Records from a data collection:
[Start of Attachment]

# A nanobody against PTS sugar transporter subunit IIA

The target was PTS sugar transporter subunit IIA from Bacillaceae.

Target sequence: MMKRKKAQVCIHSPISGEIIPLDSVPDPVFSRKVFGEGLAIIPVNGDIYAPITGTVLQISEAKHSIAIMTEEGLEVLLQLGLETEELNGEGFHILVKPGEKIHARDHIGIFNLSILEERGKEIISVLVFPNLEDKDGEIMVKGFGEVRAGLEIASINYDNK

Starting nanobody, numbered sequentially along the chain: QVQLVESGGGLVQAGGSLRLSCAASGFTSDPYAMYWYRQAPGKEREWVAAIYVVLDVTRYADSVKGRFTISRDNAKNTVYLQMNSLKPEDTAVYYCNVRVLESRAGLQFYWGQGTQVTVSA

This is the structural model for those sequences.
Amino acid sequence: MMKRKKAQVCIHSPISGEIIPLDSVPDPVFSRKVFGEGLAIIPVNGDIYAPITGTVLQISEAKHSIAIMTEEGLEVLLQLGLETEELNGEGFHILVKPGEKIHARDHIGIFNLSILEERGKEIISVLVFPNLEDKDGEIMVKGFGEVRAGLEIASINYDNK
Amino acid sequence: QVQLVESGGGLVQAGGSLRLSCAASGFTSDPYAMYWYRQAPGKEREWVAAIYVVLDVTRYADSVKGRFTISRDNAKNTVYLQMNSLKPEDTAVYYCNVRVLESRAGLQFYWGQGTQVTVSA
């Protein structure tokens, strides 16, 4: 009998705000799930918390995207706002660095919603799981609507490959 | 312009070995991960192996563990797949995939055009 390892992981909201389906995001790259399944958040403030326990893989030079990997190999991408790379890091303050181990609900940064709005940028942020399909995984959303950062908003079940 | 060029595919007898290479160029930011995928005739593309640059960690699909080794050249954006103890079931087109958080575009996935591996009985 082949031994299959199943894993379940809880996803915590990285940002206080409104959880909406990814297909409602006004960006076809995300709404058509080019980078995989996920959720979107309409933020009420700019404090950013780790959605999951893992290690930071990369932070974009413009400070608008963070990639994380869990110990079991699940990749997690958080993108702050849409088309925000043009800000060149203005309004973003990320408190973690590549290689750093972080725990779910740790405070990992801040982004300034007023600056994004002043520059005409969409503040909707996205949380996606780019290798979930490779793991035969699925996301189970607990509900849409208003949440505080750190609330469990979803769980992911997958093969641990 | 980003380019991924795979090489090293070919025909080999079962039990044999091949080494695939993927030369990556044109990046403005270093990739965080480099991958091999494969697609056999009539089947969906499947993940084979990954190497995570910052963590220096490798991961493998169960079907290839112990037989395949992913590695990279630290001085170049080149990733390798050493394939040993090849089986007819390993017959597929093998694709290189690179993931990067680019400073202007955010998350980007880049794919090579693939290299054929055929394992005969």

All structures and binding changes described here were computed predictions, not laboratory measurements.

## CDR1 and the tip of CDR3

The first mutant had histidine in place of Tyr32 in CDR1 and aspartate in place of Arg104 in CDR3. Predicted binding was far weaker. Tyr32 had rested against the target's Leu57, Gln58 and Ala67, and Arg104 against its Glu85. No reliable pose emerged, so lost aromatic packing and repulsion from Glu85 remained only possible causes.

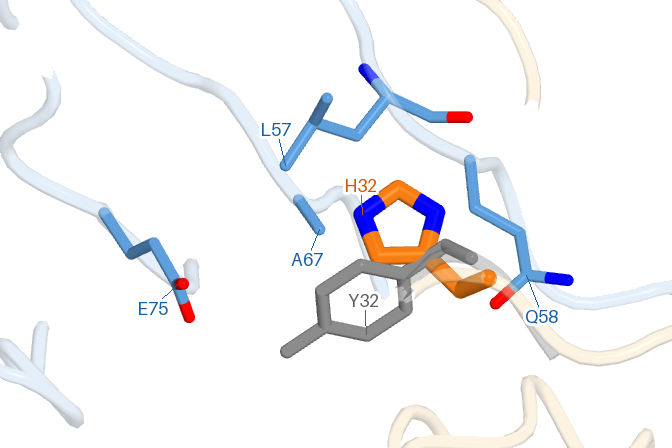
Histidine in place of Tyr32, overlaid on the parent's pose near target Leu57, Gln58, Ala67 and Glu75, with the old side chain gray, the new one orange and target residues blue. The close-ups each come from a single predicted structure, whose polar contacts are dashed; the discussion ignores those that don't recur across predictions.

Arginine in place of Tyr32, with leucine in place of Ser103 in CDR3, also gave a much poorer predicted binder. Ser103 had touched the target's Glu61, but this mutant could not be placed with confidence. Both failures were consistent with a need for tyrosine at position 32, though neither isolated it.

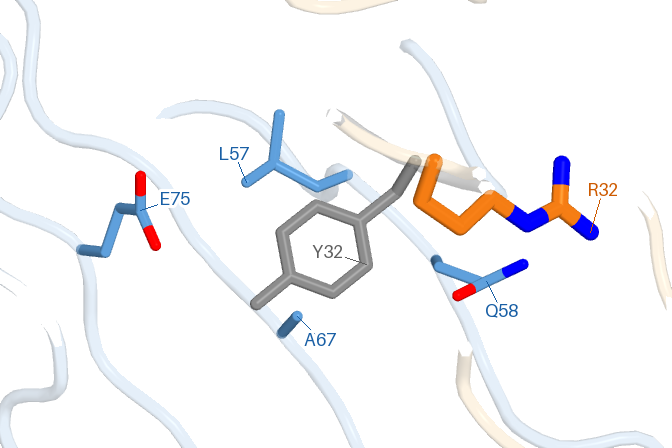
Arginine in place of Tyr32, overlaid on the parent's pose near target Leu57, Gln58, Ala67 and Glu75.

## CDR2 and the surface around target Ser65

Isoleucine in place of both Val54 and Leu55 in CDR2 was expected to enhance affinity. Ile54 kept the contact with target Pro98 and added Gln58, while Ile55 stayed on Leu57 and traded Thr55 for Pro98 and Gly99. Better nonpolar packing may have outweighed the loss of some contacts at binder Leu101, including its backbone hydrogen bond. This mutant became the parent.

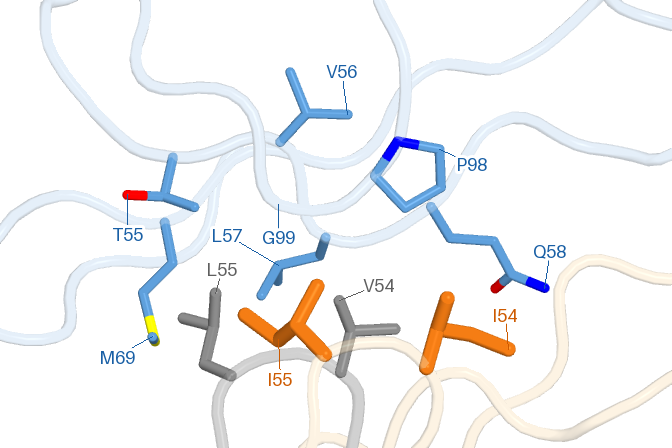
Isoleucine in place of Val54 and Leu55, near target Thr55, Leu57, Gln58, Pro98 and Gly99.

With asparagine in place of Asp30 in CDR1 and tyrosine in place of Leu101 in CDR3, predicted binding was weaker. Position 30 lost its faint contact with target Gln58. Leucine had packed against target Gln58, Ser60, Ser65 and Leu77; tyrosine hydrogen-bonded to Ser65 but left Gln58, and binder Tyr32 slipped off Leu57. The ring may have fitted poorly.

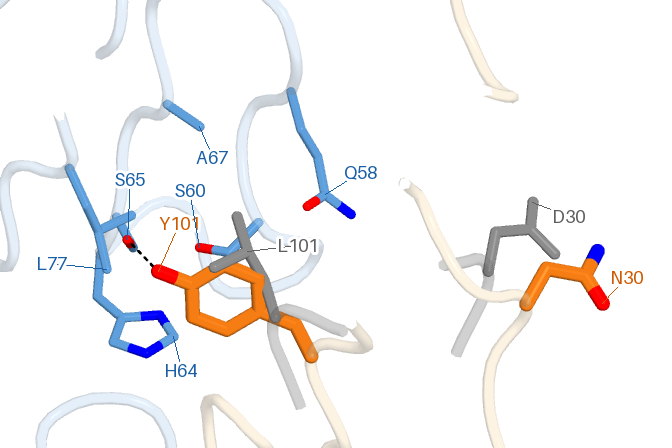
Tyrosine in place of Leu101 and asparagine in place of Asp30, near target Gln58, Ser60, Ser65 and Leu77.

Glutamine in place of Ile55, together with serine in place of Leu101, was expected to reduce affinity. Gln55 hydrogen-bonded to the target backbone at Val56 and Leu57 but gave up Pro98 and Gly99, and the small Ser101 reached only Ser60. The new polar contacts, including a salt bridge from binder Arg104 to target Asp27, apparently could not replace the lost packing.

[End of Attachment]
[Start of Attachment]

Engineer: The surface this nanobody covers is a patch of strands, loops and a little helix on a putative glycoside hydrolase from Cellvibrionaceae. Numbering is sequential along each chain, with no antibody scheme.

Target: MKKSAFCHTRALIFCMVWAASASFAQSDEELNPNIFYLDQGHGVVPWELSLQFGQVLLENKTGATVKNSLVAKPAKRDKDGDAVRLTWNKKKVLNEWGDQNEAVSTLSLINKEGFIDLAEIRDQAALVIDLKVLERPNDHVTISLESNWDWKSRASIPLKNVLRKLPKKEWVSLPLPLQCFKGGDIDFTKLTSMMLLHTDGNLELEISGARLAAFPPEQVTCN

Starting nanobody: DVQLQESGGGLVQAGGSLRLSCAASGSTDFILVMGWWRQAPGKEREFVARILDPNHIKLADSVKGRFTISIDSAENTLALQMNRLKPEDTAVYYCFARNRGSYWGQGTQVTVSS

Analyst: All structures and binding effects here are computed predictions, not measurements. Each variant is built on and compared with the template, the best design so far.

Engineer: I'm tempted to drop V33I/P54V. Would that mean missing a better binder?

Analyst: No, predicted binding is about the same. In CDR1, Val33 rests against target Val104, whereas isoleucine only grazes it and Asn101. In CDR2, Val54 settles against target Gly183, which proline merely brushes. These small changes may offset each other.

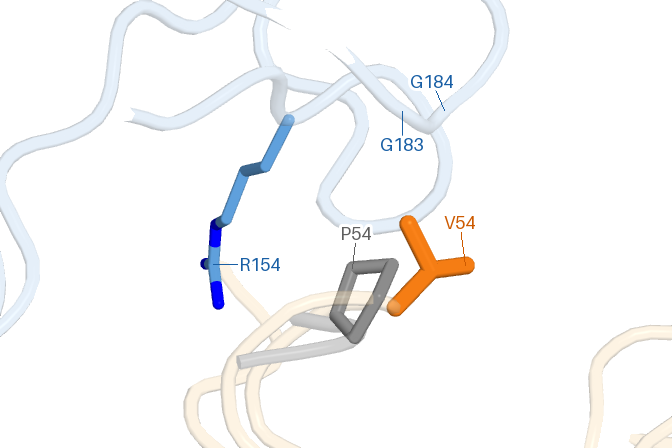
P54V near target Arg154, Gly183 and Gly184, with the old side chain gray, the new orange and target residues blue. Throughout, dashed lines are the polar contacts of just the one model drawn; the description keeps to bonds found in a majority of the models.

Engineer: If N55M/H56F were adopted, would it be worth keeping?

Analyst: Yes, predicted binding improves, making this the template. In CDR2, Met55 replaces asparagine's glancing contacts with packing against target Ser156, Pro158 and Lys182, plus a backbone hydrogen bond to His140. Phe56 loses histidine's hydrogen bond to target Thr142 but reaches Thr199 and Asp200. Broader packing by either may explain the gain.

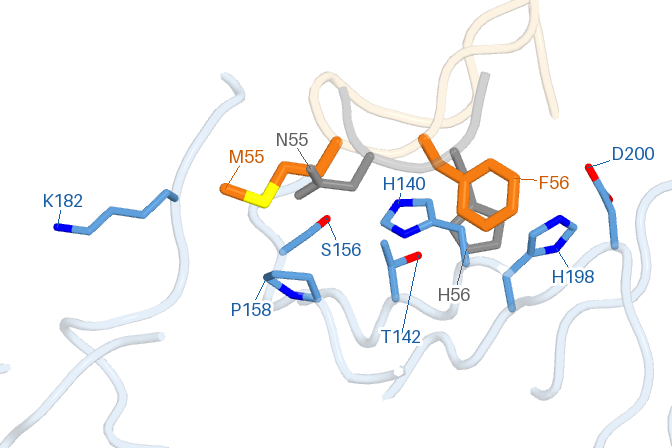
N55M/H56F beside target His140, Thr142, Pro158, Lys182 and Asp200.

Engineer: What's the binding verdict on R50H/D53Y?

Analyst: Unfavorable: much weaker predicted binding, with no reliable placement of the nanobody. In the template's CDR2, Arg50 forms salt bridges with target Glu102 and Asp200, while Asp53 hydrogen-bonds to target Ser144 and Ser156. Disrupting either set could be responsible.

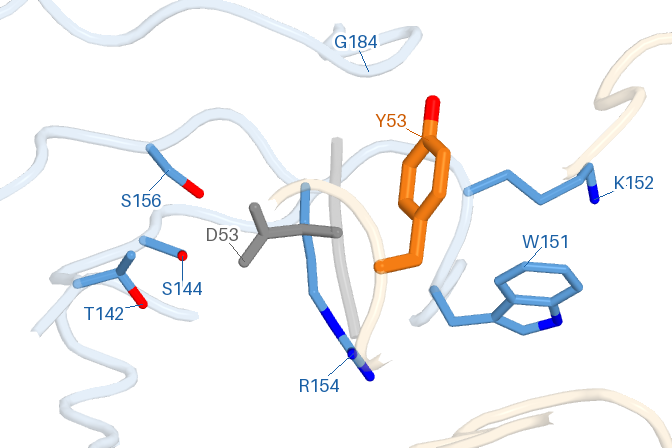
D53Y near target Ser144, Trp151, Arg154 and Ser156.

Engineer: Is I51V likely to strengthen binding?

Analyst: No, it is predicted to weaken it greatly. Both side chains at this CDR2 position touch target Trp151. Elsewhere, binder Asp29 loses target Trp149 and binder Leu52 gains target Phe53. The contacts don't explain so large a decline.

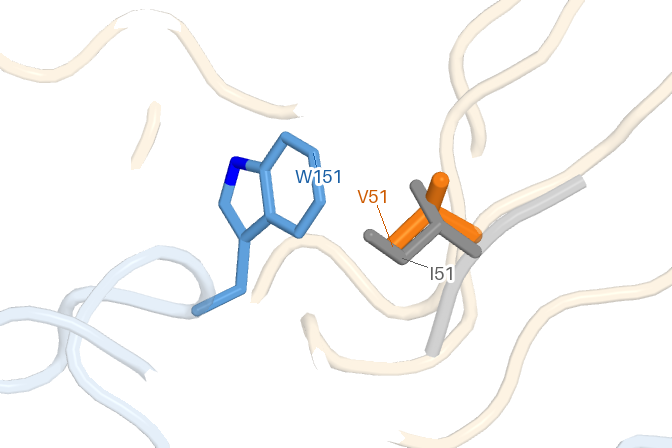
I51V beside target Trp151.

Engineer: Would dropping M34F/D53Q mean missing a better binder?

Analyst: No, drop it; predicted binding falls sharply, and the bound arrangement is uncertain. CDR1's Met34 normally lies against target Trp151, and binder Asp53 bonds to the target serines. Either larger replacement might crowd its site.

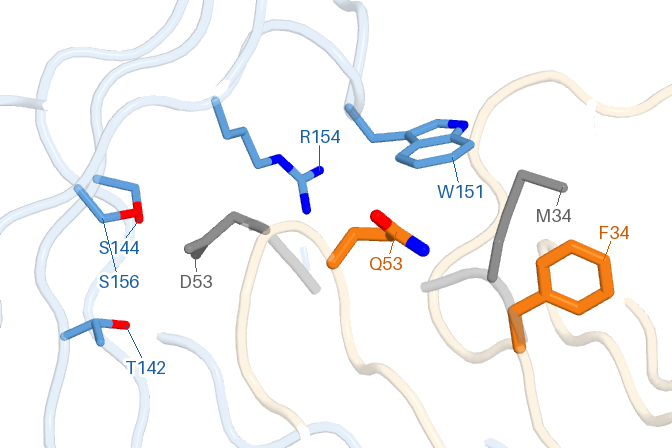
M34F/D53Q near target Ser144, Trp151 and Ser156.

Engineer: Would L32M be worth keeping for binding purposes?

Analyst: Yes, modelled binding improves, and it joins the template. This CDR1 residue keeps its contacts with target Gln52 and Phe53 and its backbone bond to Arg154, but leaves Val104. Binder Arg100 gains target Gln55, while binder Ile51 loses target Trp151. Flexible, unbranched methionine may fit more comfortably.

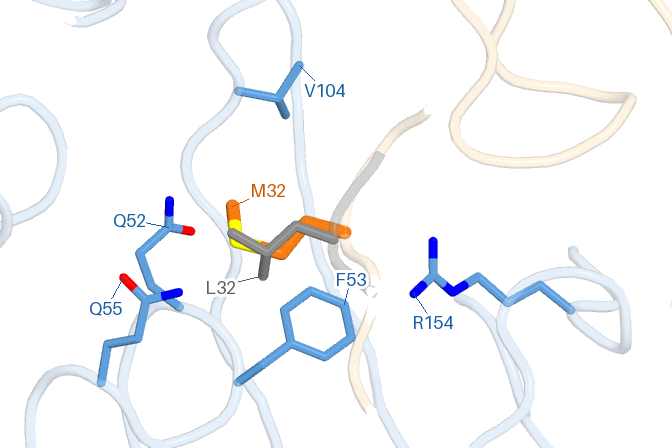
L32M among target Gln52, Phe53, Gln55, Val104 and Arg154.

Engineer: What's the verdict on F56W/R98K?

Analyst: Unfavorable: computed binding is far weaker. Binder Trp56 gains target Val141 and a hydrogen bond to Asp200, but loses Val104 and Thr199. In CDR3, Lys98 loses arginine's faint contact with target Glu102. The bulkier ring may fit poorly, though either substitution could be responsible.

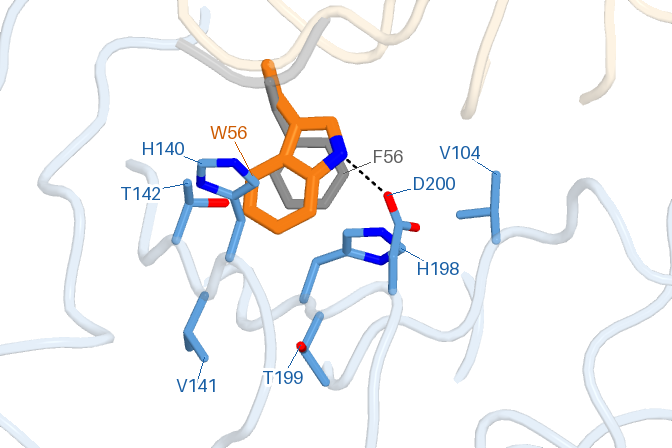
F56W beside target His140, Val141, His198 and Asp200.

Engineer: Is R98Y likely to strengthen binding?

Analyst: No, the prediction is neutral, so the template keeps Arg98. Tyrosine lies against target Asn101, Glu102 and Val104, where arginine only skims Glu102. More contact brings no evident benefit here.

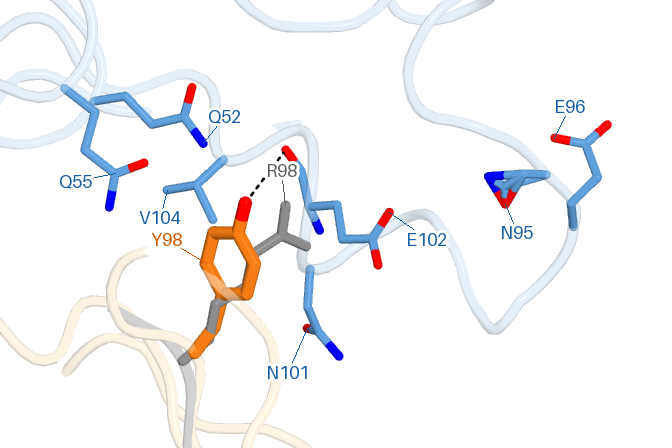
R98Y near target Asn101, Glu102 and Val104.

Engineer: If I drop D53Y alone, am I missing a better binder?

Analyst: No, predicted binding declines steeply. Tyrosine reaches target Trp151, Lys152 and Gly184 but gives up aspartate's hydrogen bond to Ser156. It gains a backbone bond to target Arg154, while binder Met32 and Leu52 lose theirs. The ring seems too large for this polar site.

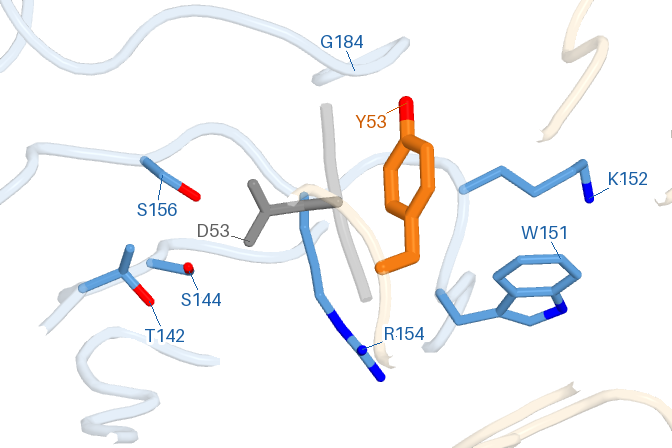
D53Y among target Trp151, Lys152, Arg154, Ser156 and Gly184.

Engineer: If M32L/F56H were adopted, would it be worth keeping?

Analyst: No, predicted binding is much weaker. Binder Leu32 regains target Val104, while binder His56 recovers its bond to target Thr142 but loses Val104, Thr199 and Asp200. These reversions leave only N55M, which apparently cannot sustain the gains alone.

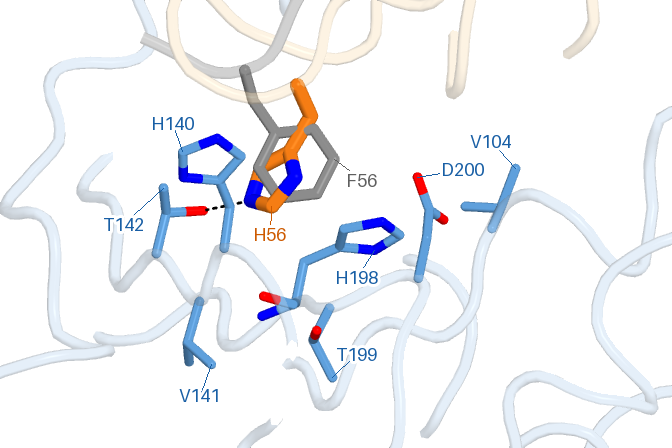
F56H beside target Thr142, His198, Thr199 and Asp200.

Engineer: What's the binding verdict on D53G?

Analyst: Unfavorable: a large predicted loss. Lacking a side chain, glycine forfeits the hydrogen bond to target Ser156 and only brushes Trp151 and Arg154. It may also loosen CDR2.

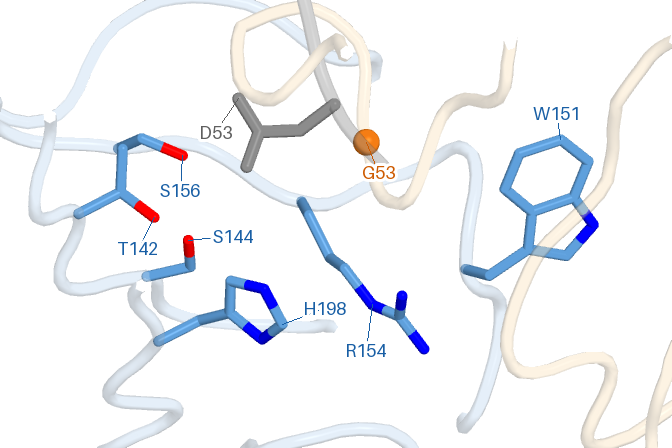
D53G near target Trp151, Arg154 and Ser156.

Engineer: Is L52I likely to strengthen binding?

[End of Attachment]

Go down the entries above from the line containing "R98Y near target Asn101, Glu102 and Val104." to the line containing "Engineer: Is L52I" and write out each line exactly, leaving pictures out.

R98Y near target Asn101, Glu102 and Val104.

Engineer: If I drop D53Y alone, am I missing a better binder?

Analyst: No, predicted binding declines steeply. Tyrosine reaches target Trp151, Lys152 and Gly184 but gives up aspartate's hydrogen bond to Ser156. It gains a backbone bond to target Arg154, while binder Met32 and Leu52 lose theirs. The ring seems too large for this polar site.

D53Y among target Trp151, Lys152, Arg154, Ser156 and Gly184.

Engineer: If M32L/F56H were adopted, would it be worth keeping?

Analyst: No, predicted binding is much weaker. Binder Leu32 regains target Val104, while binder His56 recovers its bond to target Thr142 but loses Val104, Thr199 and Asp200. These reversions leave only N55M, which apparently cannot sustain the gains alone.

F56H beside target Thr142, His198, Thr199 and Asp200.

Engineer: What's the binding verdict on D53G?

Analyst: Unfavorable: a large predicted loss. Lacking a side chain, glycine forfeits the hydrogen bond to target Ser156 and only brushes Trp151 and Arg154. It may also loosen CDR2.

D53G near target Trp151, Arg154 and Ser156.

Engineer: Is L52I likely to strengthen binding?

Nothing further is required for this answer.